Another useful aspect to analyze is the proportion between Owned and Rented content: that is the difference between the brand’s Own posts vs Retweets. Current evidence shows that for all types of brands, industries and countries, there is one common rule - retweets perform worse than a brand’s own content. The only question now is to work out by just how much worse.

It’s great to see that Oreo’s Rented content isn’t as bad as it could have been. Retweets are only 1.5-2 times worse in performance when compared to the Owned content.

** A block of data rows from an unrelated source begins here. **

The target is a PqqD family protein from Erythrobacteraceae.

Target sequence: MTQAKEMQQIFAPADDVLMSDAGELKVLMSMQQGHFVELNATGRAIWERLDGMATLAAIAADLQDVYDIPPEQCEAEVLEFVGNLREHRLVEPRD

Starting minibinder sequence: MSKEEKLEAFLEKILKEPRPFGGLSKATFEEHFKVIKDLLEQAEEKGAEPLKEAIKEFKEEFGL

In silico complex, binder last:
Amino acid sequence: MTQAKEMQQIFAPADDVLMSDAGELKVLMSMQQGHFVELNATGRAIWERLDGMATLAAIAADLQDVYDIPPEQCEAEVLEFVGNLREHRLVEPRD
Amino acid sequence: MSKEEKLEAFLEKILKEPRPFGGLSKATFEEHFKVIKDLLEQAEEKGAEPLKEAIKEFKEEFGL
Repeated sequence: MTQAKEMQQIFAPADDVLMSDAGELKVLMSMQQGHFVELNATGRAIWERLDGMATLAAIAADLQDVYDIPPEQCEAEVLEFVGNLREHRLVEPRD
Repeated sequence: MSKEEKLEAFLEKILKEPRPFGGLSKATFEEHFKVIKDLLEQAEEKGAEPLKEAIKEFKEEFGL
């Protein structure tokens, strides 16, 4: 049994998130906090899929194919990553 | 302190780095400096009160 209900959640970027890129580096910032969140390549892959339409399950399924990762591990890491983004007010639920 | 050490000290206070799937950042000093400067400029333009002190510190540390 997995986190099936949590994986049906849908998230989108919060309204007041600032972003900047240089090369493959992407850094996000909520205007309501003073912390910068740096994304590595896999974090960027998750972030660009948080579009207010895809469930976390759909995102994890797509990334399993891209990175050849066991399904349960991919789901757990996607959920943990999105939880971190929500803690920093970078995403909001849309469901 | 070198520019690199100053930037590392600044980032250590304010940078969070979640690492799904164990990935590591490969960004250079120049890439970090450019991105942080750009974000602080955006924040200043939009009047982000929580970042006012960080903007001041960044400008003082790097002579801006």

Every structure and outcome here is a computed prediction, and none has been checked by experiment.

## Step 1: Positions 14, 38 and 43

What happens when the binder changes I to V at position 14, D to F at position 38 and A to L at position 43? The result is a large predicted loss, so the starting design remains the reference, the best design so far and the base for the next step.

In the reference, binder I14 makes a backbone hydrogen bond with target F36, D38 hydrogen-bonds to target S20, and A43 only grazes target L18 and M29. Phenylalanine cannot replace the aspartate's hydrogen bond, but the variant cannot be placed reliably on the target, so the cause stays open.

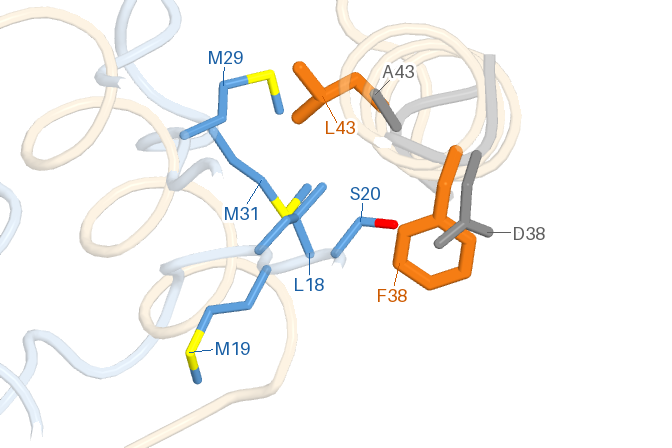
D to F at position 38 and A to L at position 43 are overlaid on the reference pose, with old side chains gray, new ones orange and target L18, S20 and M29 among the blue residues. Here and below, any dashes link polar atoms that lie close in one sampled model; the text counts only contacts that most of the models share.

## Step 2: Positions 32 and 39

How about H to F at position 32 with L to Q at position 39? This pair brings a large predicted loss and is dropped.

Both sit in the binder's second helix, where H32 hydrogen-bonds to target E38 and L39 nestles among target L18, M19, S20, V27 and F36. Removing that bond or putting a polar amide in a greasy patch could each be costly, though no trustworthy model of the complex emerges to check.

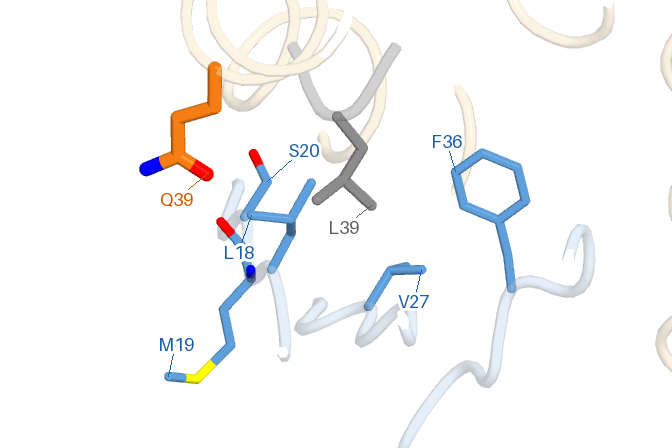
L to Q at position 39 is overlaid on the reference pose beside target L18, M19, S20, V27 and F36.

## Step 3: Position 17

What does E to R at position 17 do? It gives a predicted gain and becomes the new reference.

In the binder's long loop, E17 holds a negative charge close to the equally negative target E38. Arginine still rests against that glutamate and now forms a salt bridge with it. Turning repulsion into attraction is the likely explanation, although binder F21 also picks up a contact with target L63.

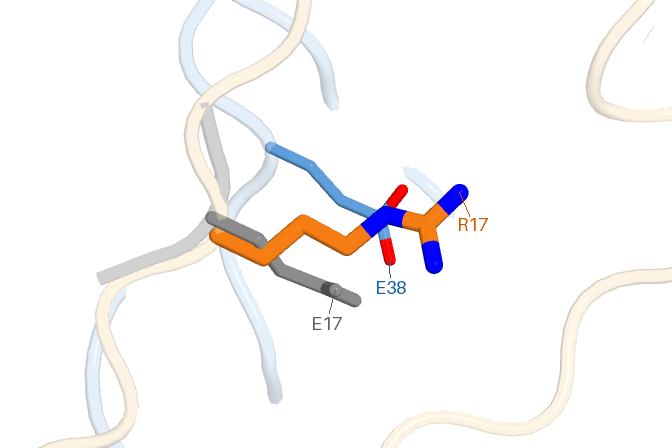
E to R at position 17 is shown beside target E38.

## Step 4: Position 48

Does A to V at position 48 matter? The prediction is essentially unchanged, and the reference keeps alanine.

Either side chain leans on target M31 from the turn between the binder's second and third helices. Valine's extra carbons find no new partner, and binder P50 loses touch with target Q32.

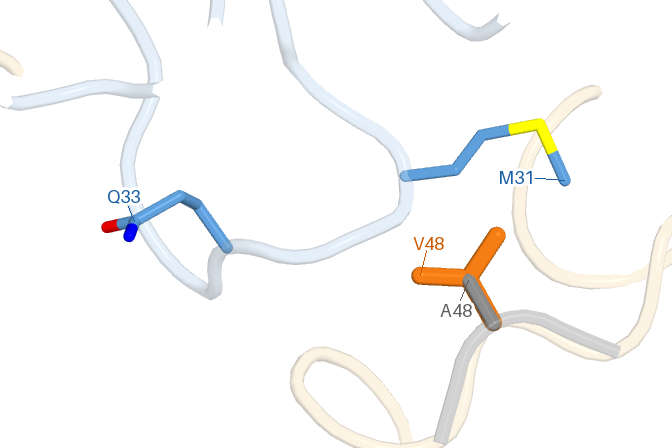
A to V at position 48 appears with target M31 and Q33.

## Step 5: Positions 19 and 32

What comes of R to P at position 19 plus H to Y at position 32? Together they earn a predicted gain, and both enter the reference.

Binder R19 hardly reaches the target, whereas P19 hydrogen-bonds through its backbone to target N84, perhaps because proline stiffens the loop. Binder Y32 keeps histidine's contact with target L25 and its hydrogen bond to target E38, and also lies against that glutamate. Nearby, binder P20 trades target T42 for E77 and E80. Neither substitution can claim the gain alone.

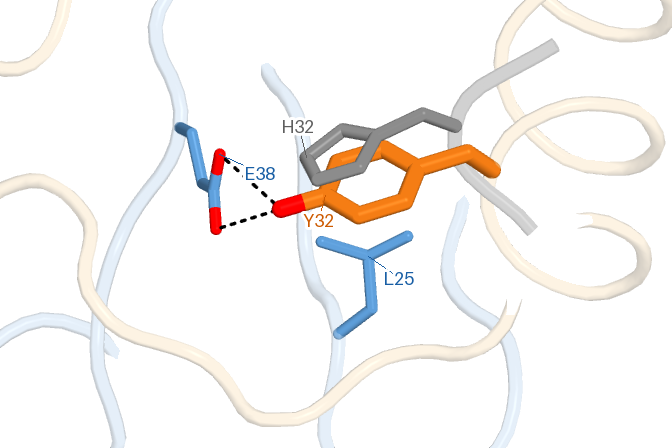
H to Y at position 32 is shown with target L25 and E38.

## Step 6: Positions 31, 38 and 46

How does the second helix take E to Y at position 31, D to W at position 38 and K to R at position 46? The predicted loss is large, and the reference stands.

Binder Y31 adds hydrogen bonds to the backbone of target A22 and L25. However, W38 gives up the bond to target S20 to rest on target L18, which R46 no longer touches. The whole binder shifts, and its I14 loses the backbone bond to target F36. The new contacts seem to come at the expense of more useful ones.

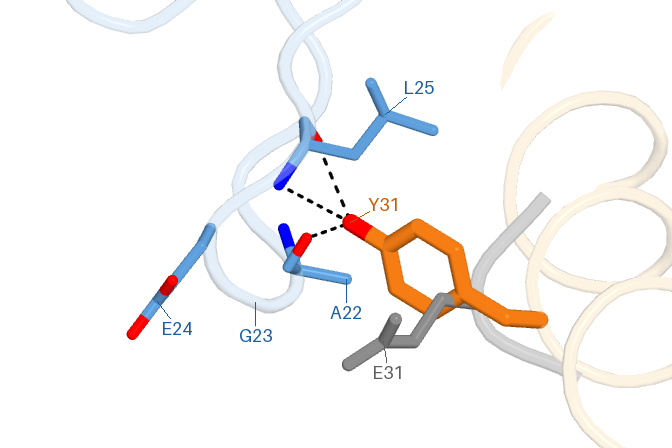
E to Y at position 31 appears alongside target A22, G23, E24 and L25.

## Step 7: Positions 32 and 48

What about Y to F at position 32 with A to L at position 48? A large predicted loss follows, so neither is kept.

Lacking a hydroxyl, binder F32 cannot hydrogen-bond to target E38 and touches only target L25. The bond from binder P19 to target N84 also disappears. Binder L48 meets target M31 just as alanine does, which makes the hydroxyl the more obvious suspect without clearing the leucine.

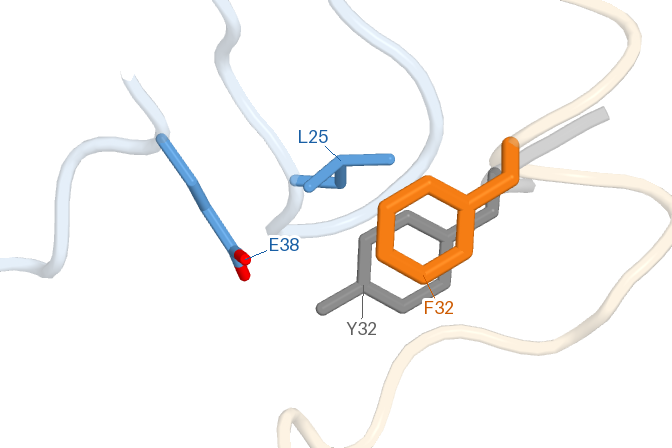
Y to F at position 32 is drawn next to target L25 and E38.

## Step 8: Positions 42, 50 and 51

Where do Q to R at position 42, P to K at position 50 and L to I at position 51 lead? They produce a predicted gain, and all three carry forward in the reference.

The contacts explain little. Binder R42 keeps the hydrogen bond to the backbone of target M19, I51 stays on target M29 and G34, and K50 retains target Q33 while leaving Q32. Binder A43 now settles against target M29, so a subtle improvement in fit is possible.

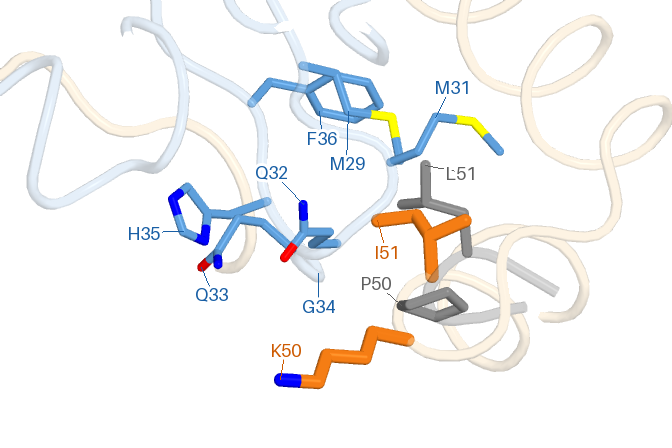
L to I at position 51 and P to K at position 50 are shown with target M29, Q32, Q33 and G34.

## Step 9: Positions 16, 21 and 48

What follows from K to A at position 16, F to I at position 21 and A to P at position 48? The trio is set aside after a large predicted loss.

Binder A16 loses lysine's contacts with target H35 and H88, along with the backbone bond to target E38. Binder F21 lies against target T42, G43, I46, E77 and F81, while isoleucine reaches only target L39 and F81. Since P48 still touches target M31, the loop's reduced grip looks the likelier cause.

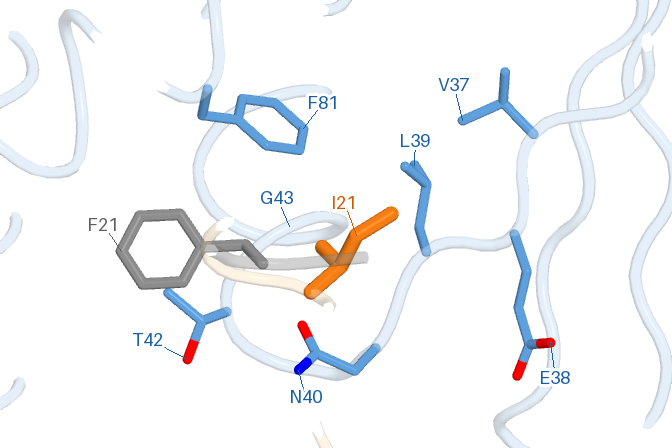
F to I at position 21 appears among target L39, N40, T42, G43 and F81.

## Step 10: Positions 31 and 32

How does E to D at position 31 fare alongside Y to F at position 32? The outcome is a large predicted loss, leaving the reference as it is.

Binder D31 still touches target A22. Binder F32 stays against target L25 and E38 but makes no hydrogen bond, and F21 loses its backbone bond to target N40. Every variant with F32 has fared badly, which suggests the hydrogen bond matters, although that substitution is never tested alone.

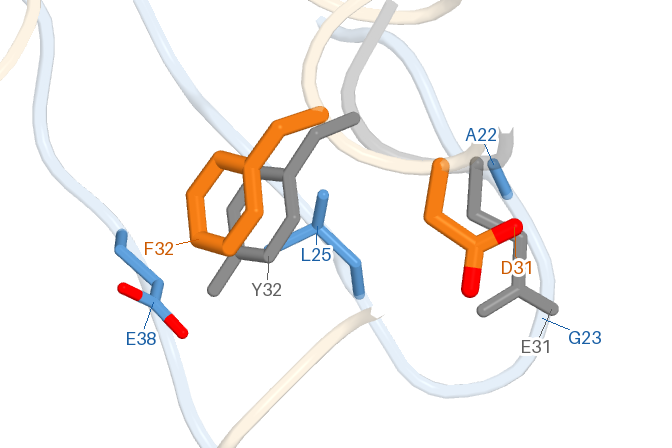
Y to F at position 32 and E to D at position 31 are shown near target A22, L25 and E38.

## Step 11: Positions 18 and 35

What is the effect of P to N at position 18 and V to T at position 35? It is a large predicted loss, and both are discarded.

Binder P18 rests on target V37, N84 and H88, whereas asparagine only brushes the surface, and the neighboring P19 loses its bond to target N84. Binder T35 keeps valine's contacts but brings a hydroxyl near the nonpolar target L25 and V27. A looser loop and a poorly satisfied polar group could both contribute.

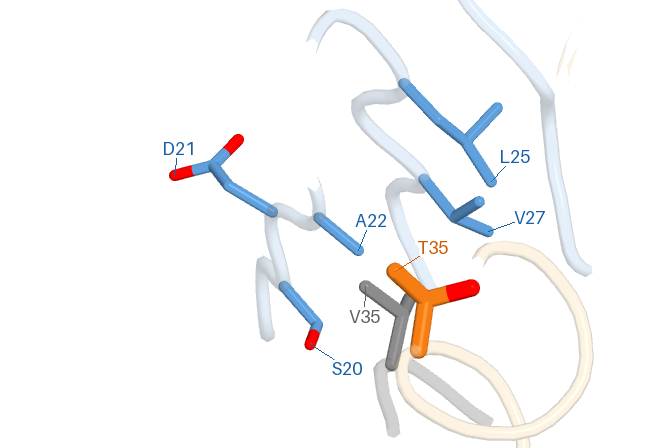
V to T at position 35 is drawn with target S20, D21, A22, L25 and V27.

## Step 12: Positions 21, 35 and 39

And it’s good that Oreo keeps a really nice proportion between Owned and Rented - only 2% of their content is Retweets.

Out of curiosity, let’s compare Oreo’s worst posts (Retweets) performance with the Food and Beverages Industry Standard for all tweets:

Wow, even their worst posts are 2 times better than the Industry Standard for all posts.


Comparing to Industry Standard

Oreo’s content techniques are great, but we have no idea just how great they are until we put them in context. So let’s take a look at how Oreo’s tweets are performing compared to the Industry Standard:

As expected, Oreo are doing great when compared to the average Industry Standard: they are 3-4 times higher than average. But there is still some way to go to outgrow the maximum Industry Standard. Of course, the Foods and Beverages Industry is huge and include brands that cannot realistically compete with each other, but it’s always good to see the whole picture and have a higher bar in mind.

So at the end of the day, what can we learn from this super-social cookie-brand?

  • A creative mini content series is a good way to entertain followers and will help you to more easily find ideas for your next posts.
  • Keeping the number of Retweets to minimum pays off due to their lower performance.
  • Find out which content types work the best for each social network and don’t waste your time on other types.
  • When running and analyzing the same campaign on a different social network, make sure you take into account the specifics of each source.